* **Given records**
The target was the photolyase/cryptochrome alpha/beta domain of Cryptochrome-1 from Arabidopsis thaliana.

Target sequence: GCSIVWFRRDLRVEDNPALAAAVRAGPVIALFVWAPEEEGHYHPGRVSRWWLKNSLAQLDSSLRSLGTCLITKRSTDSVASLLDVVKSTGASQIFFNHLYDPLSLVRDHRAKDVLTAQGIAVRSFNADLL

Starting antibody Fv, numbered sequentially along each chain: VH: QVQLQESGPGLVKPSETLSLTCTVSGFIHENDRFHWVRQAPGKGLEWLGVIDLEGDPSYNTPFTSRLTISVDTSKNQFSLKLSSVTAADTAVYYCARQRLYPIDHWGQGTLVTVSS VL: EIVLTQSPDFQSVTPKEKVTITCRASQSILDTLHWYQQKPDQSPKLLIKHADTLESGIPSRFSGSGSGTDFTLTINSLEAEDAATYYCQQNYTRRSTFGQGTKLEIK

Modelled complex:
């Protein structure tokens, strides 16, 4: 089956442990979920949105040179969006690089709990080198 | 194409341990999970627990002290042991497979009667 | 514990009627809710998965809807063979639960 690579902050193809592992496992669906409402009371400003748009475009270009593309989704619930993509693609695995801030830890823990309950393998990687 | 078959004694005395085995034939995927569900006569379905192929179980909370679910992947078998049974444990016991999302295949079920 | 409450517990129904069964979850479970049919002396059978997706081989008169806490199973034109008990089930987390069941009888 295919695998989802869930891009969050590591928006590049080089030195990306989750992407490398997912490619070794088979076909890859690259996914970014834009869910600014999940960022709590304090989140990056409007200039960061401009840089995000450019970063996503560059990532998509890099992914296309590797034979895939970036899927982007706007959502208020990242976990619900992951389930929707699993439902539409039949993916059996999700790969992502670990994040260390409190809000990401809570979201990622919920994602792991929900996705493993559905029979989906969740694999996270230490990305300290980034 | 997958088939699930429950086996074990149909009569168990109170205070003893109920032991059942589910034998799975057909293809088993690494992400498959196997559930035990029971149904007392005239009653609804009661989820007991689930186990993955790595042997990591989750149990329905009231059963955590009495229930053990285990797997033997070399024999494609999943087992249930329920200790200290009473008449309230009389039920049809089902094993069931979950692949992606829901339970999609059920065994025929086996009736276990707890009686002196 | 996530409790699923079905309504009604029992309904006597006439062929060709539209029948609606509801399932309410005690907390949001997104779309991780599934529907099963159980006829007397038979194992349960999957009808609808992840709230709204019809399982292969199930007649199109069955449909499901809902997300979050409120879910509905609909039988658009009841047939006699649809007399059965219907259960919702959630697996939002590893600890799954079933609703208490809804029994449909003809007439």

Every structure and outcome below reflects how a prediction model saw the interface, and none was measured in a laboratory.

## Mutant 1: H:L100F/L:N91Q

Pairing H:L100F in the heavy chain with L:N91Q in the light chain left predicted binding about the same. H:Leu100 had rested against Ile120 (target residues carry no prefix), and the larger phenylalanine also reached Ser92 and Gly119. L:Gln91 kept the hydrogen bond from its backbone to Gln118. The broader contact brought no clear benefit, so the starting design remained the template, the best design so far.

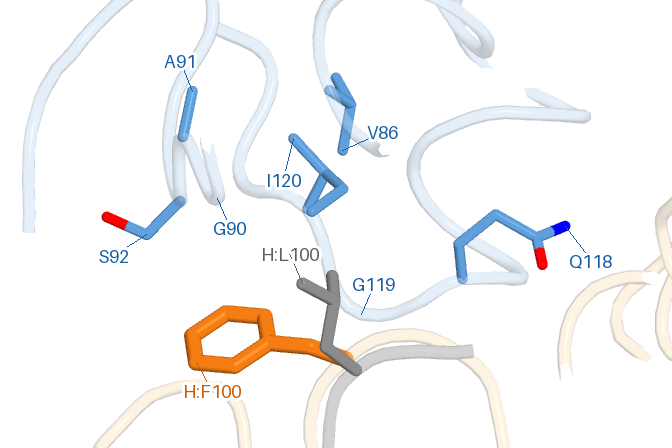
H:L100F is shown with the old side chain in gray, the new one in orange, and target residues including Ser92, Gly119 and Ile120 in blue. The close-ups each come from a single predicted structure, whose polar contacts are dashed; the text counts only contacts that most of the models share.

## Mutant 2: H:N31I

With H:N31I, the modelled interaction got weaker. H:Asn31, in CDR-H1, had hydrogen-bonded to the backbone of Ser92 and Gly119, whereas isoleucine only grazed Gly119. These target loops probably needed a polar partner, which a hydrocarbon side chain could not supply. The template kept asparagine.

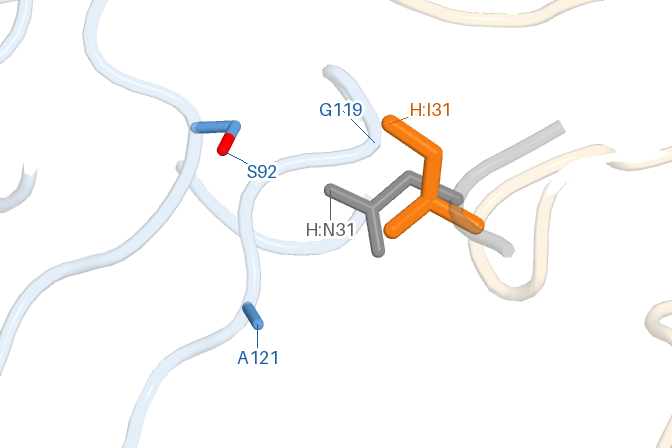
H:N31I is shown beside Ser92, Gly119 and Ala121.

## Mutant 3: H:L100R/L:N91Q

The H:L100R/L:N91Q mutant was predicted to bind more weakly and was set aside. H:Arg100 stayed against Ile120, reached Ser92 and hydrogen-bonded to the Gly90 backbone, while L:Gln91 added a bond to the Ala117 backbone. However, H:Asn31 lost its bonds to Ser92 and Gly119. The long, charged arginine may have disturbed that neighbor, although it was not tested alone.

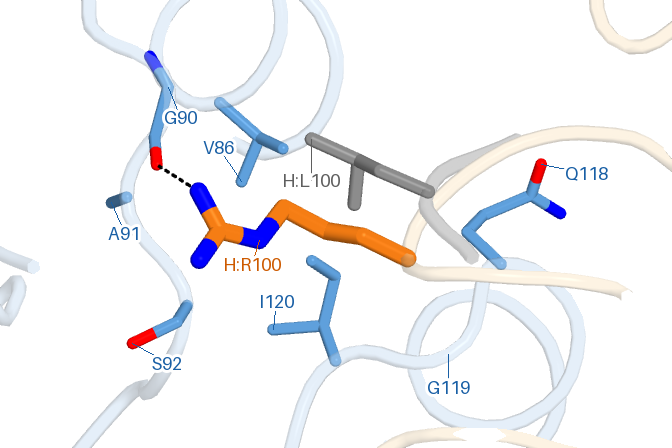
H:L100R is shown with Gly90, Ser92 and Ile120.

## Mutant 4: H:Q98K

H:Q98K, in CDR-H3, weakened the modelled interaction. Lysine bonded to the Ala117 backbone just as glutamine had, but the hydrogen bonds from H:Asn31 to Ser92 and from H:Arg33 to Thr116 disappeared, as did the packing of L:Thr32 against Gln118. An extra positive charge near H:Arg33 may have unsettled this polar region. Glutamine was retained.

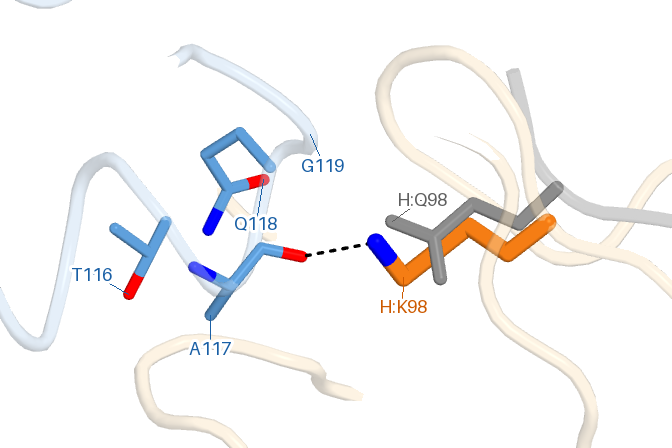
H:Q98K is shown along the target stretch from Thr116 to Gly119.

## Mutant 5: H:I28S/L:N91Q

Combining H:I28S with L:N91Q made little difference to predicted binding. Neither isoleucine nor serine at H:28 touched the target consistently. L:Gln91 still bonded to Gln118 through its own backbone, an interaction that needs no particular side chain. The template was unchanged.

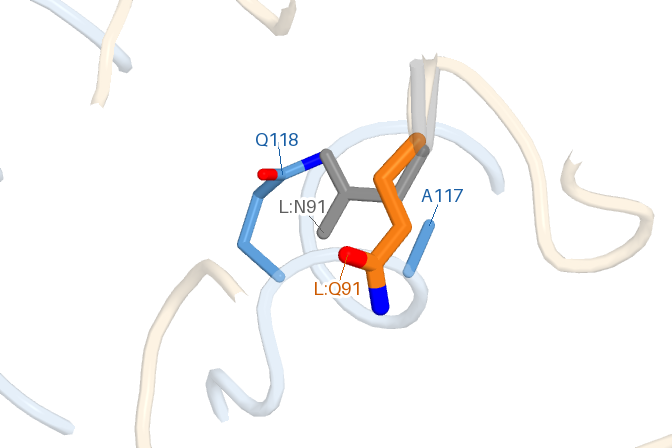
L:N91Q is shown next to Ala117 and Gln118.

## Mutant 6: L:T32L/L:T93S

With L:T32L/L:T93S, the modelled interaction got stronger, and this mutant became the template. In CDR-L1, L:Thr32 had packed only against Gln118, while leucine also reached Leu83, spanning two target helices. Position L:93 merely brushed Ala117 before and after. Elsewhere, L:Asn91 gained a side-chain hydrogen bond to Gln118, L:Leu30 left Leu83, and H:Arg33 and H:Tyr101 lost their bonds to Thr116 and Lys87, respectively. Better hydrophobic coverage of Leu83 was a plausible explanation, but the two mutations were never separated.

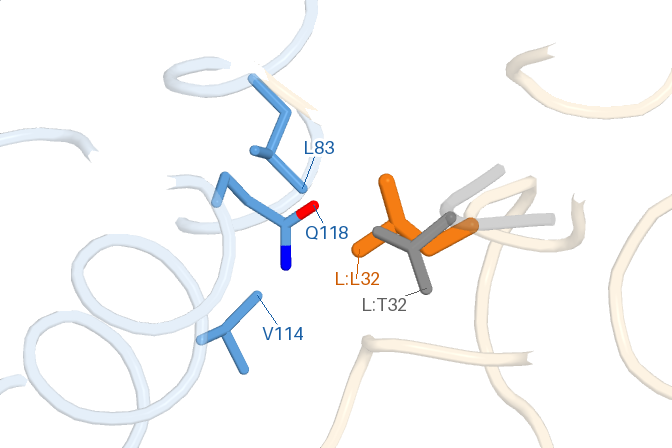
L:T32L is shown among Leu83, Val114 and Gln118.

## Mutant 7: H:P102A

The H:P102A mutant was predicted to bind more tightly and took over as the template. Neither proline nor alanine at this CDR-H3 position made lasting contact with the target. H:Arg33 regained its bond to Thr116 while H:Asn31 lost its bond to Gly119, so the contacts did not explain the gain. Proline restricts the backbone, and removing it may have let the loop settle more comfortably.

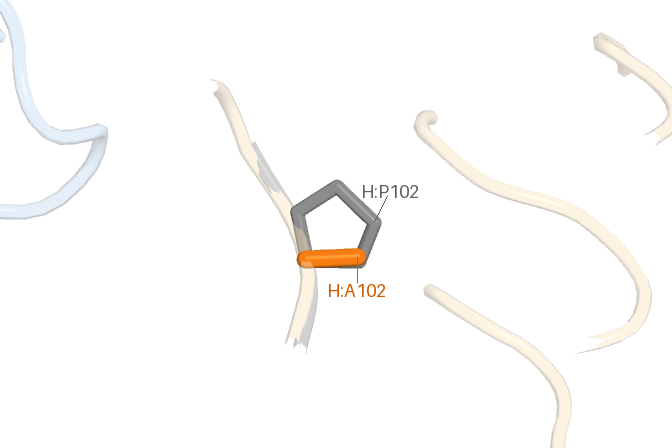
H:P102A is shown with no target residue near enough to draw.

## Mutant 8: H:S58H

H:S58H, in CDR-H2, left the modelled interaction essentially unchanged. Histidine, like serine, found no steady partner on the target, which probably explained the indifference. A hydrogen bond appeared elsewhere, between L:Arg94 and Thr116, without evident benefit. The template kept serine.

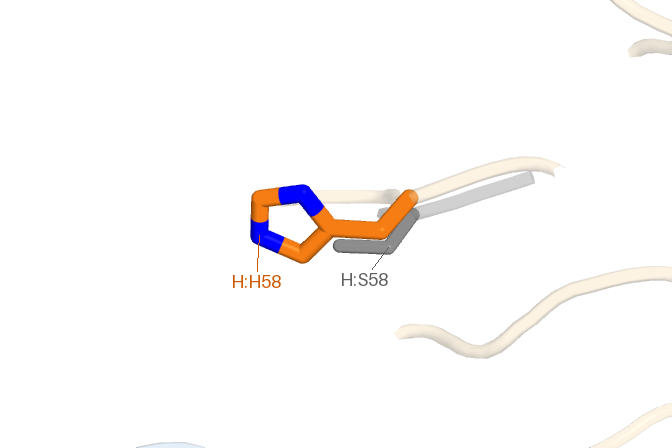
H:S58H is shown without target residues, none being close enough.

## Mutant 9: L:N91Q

* **Prompt**
From the data above, return only the lines starting at the line that holds "L:N91Q is shown next to Ala117 and Gln118." and ending at the line that holds "## Mutant 7: H:P102A", word for word and without pictures.

* **Response to this task**
L:N91Q is shown next to Ala117 and Gln118.

## Mutant 6: L:T32L/L:T93S

With L:T32L/L:T93S, the modelled interaction got stronger, and this mutant became the template. In CDR-L1, L:Thr32 had packed only against Gln118, while leucine also reached Leu83, spanning two target helices. Position L:93 merely brushed Ala117 before and after. Elsewhere, L:Asn91 gained a side-chain hydrogen bond to Gln118, L:Leu30 left Leu83, and H:Arg33 and H:Tyr101 lost their bonds to Thr116 and Lys87, respectively. Better hydrophobic coverage of Leu83 was a plausible explanation, but the two mutations were never separated.

L:T32L is shown among Leu83, Val114 and Gln118.

## Mutant 7: H:P102A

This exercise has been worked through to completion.